The facility is correct and the protocol they cited is real. Correctional facilities operate largely without accountability to outside parties, and when a disciplinary situation is underway they have no obligation to discuss it with anyone on the outside, including family members and partners. The lieutenant declining to speak with you about it is standard procedure, not a personal decision.
Here is what is actually happening on your person's end. When an inmate is placed in the hole following a fight, they go through the facility's internal disciplinary process. The Disciplinary Hearing Officer, known as the DHO, handles the case. That officer functions as the judge, the jury, and the authority who renders the decision. Your inmate will have an opportunity to present their account of what happened, and the DHO will weigh that against the incident report and any other evidence before issuing a ruling and a sanction.

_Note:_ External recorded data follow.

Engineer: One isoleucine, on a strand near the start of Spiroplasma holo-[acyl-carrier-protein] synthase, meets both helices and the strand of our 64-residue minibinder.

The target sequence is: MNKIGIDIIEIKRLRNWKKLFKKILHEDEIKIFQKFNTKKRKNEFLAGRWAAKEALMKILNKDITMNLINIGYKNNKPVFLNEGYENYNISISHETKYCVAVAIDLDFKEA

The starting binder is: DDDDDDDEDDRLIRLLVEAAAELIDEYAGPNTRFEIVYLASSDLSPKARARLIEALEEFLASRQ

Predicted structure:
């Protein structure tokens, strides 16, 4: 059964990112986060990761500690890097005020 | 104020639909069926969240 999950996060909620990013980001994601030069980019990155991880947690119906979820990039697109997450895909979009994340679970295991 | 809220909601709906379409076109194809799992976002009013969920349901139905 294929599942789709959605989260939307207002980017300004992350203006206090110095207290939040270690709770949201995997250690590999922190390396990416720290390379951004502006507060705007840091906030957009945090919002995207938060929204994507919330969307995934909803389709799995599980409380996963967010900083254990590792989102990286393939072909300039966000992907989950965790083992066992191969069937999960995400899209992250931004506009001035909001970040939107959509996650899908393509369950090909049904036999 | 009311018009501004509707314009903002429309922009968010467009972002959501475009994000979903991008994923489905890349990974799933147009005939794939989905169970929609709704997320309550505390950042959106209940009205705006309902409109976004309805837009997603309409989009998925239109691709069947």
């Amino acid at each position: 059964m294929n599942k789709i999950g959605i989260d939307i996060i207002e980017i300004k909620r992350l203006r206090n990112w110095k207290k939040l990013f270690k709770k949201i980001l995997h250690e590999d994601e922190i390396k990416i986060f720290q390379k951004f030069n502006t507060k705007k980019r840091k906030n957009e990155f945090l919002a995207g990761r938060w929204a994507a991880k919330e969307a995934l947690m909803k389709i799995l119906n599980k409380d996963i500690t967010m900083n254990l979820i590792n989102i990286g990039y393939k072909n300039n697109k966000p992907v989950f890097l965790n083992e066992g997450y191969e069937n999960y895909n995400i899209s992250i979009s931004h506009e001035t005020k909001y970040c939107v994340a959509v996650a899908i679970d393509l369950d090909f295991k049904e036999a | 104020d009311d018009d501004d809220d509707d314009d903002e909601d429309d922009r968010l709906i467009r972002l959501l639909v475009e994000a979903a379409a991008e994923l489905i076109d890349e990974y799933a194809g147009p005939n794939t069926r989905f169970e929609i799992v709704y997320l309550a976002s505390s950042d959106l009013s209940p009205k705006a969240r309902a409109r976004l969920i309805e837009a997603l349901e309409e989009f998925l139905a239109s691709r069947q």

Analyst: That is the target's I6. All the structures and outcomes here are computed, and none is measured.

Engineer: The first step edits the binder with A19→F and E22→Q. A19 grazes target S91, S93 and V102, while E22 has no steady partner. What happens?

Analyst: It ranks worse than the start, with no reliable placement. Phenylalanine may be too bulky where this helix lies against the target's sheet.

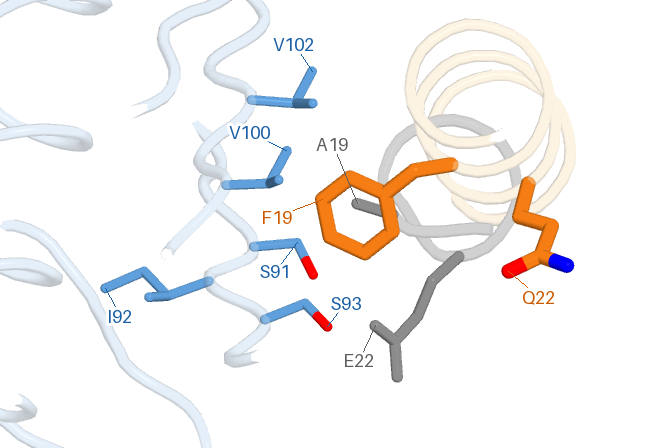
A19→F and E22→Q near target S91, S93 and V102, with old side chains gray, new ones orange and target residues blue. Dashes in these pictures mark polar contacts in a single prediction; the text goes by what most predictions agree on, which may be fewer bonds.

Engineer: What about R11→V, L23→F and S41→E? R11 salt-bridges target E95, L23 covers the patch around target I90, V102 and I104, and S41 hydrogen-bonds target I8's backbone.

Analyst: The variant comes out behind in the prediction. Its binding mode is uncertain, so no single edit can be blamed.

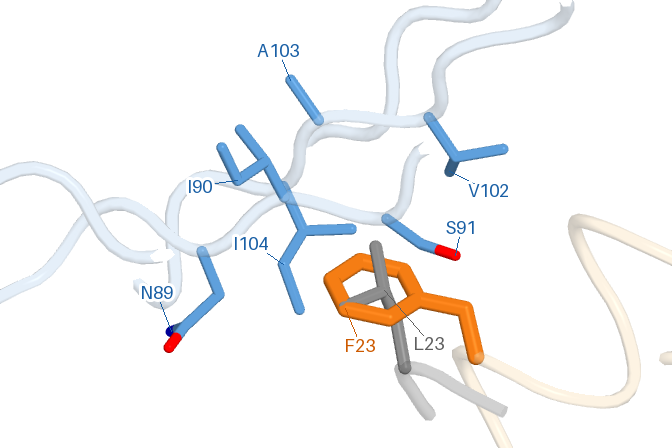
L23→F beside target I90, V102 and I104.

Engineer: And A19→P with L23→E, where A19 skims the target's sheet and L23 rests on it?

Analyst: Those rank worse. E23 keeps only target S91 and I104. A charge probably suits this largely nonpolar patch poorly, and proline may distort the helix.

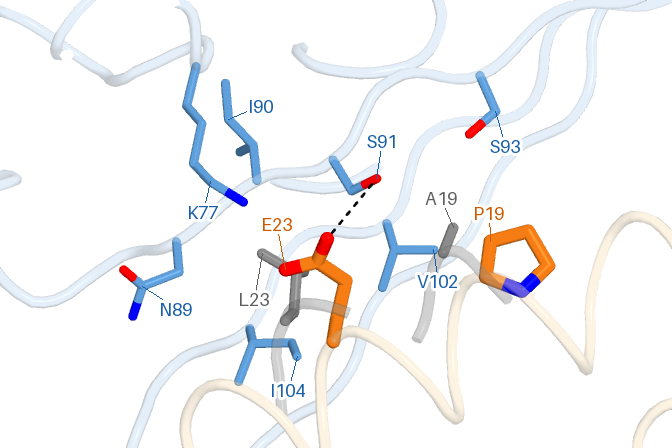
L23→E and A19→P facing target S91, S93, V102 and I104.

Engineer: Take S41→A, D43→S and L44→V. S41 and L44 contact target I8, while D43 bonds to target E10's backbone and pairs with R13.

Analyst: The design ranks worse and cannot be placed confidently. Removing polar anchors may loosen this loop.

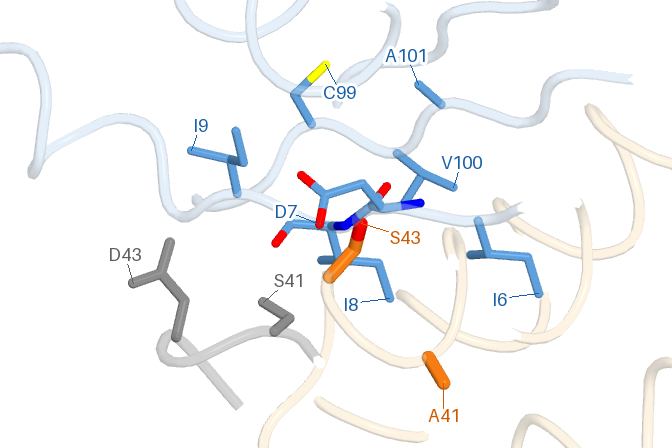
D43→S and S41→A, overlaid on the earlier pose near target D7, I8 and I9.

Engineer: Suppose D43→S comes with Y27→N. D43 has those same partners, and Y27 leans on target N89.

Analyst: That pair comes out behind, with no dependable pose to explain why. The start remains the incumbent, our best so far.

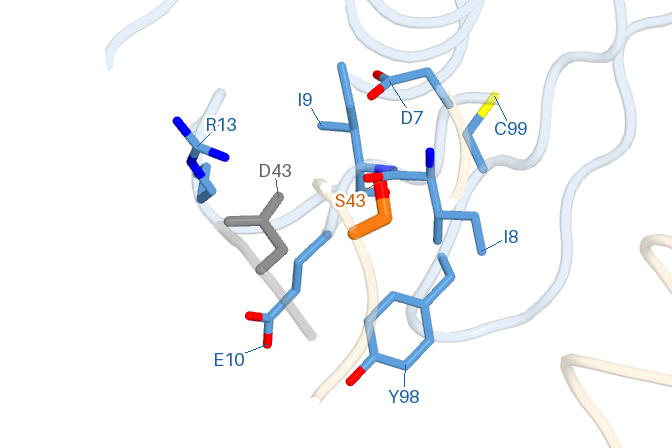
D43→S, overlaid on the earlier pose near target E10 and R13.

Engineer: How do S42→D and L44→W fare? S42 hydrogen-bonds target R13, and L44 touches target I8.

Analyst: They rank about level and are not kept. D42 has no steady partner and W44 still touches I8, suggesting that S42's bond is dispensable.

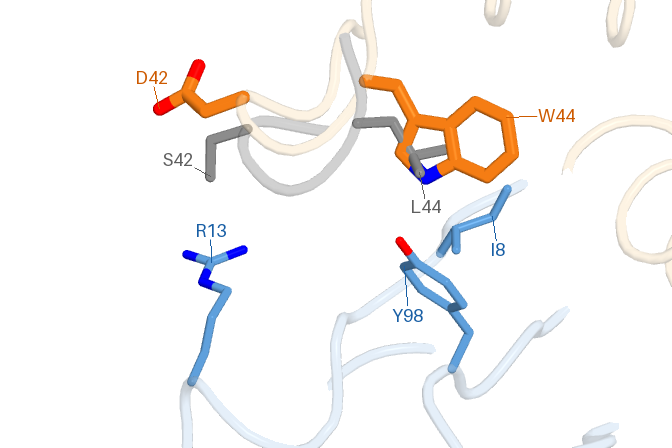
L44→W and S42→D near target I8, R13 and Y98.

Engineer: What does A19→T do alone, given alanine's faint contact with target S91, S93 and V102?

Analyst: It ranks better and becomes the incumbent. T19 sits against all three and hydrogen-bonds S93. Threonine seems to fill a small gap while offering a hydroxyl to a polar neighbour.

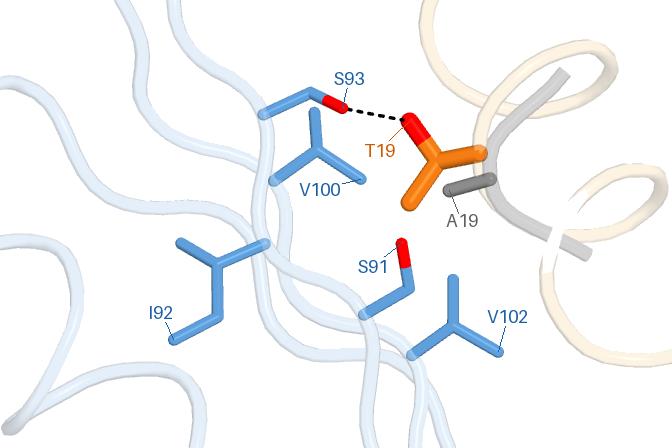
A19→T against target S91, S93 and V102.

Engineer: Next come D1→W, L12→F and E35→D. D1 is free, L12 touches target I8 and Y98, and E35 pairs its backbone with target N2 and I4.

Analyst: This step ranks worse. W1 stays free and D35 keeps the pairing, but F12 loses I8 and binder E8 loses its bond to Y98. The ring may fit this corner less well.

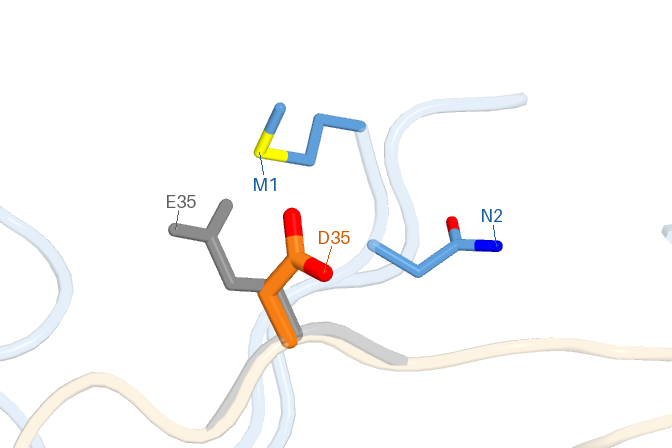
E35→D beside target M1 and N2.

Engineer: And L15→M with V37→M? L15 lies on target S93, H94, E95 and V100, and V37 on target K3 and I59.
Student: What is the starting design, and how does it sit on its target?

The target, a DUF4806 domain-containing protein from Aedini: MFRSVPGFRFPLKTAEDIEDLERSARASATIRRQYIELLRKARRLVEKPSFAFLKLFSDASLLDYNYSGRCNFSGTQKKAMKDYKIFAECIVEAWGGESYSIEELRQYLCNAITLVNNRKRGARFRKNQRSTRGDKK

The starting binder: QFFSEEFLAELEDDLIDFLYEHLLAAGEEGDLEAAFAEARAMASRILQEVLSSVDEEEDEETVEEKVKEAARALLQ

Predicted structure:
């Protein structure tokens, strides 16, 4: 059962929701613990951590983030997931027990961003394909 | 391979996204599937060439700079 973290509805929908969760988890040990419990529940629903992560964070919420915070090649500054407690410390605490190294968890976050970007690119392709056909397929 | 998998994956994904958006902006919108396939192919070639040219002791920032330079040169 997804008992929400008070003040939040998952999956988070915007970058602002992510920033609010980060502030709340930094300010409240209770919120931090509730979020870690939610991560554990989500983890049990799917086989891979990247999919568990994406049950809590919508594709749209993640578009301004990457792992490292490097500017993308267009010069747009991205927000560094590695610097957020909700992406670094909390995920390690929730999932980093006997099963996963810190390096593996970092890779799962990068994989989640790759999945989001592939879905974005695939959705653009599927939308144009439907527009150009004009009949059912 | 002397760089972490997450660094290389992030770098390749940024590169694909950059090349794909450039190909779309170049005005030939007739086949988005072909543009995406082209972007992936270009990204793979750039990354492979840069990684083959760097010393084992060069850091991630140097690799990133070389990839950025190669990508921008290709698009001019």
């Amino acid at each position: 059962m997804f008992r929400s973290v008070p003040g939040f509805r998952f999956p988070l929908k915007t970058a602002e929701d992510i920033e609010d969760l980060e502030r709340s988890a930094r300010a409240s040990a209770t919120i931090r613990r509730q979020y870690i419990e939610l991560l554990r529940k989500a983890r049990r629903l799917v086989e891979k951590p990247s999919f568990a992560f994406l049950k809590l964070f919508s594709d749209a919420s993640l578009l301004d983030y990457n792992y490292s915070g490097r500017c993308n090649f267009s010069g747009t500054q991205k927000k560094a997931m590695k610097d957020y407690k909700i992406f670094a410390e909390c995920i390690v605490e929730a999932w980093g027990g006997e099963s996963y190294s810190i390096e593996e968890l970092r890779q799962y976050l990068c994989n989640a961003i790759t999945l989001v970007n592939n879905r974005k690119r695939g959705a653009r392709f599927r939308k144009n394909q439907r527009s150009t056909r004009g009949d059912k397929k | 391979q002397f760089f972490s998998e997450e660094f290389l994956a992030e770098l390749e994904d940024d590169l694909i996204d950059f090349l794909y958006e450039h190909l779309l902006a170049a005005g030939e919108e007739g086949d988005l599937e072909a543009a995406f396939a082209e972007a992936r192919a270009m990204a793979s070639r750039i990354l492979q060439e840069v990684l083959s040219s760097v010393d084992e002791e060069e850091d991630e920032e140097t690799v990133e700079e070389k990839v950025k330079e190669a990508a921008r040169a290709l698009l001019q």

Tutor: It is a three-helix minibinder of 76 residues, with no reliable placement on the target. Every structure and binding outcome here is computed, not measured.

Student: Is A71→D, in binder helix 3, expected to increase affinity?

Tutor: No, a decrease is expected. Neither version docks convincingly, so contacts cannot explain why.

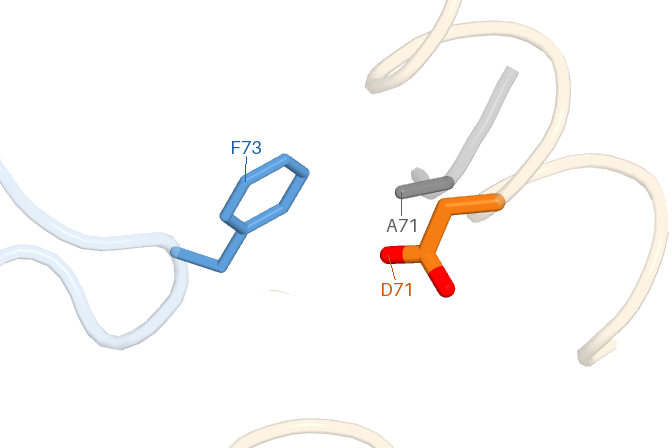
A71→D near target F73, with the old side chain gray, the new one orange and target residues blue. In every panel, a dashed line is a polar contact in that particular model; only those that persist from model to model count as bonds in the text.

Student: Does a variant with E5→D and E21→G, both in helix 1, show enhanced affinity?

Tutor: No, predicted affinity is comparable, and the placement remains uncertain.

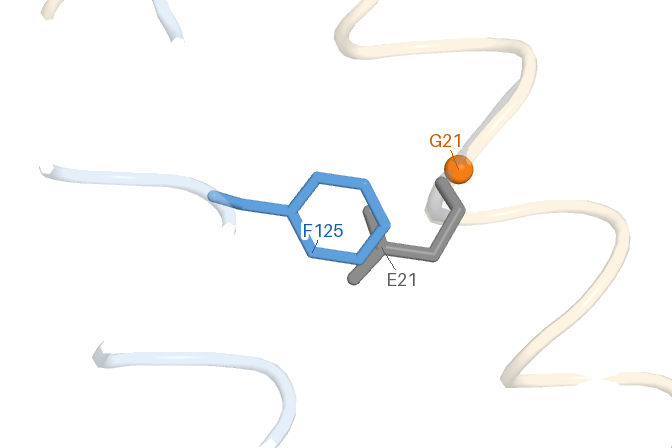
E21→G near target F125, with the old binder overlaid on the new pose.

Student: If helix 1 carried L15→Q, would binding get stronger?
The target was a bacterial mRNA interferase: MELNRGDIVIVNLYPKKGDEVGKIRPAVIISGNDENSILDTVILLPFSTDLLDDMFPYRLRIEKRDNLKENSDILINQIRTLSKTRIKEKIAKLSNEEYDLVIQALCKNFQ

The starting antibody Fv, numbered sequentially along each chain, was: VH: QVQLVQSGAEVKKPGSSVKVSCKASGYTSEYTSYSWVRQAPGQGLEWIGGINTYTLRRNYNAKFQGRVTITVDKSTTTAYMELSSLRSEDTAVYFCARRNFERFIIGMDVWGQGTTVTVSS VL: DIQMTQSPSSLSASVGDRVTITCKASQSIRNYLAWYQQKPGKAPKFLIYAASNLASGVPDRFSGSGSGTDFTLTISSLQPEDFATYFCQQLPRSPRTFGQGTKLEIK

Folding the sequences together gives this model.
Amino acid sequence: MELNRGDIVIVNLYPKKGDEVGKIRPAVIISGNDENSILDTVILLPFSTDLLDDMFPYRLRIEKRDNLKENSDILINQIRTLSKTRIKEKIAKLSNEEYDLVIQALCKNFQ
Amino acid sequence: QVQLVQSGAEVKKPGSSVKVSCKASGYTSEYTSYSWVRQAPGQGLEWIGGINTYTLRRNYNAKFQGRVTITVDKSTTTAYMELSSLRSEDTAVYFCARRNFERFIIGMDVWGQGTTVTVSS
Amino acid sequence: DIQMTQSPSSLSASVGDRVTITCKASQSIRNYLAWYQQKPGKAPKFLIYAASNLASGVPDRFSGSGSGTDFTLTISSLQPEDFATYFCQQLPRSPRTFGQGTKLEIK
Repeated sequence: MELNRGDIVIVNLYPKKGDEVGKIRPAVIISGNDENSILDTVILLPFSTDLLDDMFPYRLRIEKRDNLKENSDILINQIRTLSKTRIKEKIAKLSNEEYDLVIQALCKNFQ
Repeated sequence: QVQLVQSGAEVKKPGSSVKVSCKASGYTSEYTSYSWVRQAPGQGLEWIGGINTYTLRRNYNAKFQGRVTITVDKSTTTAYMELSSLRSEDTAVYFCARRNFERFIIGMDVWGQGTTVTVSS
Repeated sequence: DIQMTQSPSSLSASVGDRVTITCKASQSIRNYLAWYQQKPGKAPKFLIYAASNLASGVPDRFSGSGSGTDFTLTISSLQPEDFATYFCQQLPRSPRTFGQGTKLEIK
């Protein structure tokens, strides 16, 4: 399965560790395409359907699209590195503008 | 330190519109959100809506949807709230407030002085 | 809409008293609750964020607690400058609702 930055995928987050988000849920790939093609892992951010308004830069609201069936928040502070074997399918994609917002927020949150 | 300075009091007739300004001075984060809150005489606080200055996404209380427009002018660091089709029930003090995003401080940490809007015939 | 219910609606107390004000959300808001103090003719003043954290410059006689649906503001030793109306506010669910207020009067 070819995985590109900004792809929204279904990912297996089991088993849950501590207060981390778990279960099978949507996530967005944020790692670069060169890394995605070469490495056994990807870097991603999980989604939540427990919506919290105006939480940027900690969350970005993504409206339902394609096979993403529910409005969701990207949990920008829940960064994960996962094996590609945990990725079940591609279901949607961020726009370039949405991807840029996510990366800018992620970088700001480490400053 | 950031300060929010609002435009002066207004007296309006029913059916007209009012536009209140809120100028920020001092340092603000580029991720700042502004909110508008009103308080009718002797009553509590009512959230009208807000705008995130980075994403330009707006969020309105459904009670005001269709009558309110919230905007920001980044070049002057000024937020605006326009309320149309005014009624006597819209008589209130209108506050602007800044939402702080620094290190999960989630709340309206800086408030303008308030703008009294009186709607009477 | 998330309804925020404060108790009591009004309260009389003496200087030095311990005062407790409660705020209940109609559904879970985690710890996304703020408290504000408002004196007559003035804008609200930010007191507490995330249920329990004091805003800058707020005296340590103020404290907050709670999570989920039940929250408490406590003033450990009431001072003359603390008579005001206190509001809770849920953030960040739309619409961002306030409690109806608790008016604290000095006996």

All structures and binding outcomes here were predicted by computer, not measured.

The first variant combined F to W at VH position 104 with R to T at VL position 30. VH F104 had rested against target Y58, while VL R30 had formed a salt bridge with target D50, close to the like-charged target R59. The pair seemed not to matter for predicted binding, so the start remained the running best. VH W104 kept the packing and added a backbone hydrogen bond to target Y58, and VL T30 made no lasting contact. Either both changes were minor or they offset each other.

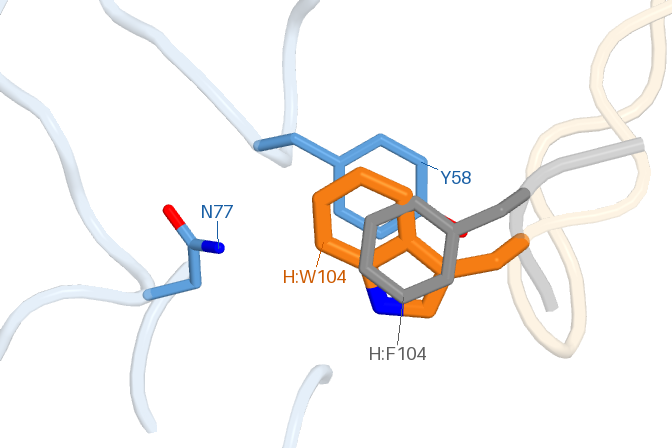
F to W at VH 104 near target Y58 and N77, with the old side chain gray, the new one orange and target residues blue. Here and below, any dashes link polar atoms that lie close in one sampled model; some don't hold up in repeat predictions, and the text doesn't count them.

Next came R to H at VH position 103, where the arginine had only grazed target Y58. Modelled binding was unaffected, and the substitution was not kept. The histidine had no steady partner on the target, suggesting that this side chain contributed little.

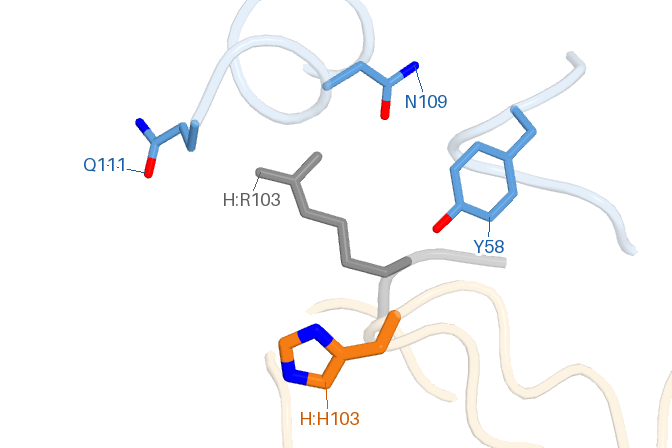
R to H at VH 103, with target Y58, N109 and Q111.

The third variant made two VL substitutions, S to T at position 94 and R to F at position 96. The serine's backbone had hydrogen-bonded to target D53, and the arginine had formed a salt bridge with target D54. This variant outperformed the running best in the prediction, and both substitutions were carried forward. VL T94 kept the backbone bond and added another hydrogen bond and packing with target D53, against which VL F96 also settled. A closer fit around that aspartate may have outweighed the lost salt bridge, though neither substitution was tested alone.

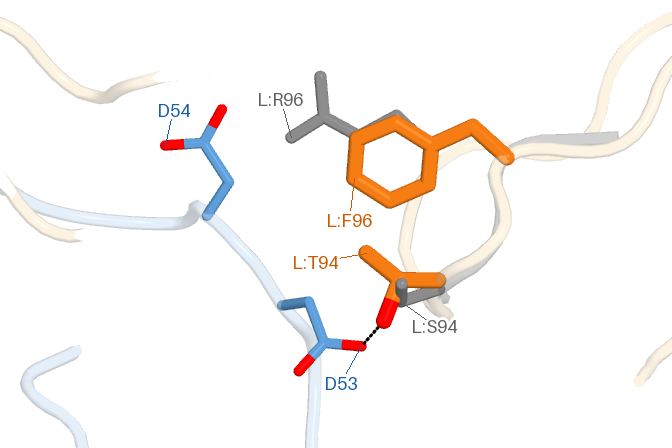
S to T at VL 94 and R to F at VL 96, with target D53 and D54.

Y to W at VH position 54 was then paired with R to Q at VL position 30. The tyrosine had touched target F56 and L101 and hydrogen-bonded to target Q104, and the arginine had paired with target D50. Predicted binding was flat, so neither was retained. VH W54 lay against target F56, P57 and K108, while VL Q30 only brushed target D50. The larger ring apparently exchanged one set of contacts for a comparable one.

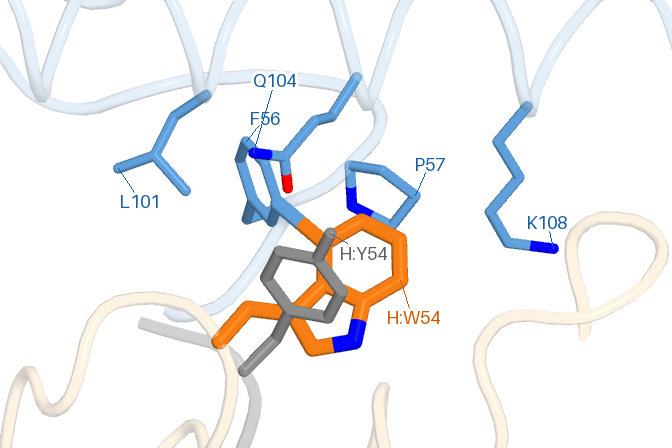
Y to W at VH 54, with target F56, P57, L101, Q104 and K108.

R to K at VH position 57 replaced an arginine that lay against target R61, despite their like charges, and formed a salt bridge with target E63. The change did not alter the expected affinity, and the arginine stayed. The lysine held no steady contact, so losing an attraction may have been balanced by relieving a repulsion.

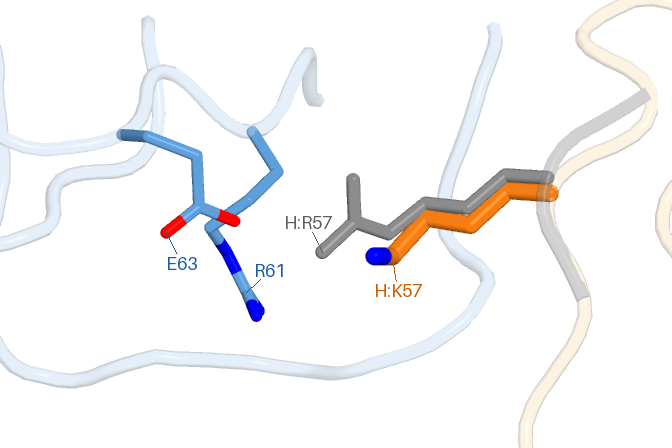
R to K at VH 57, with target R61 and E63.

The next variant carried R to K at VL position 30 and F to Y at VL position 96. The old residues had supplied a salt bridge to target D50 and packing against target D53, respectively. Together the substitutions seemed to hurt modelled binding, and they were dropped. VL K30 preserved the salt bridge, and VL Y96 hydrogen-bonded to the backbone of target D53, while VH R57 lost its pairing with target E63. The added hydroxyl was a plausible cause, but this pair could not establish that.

The entire process happens internally. You are not a party to it, you have no standing in the hearing, and the facility is under no obligation to inform you of the outcome. The only way you are going to find out what happened, what was decided, and what the sanctions are is from your inmate directly.
Mail still reaches inmates in the hole even when phone access is severely restricted, which is often the case during and after a disciplinary situation. Writing a letter now keeps the connection open and gives your person a way to communicate back when they are able. Once they can make their weekly call from the hole or are released back into general population, they can fill you in on everything.
The facility not talking to you is not them hiding something. It is just how it works.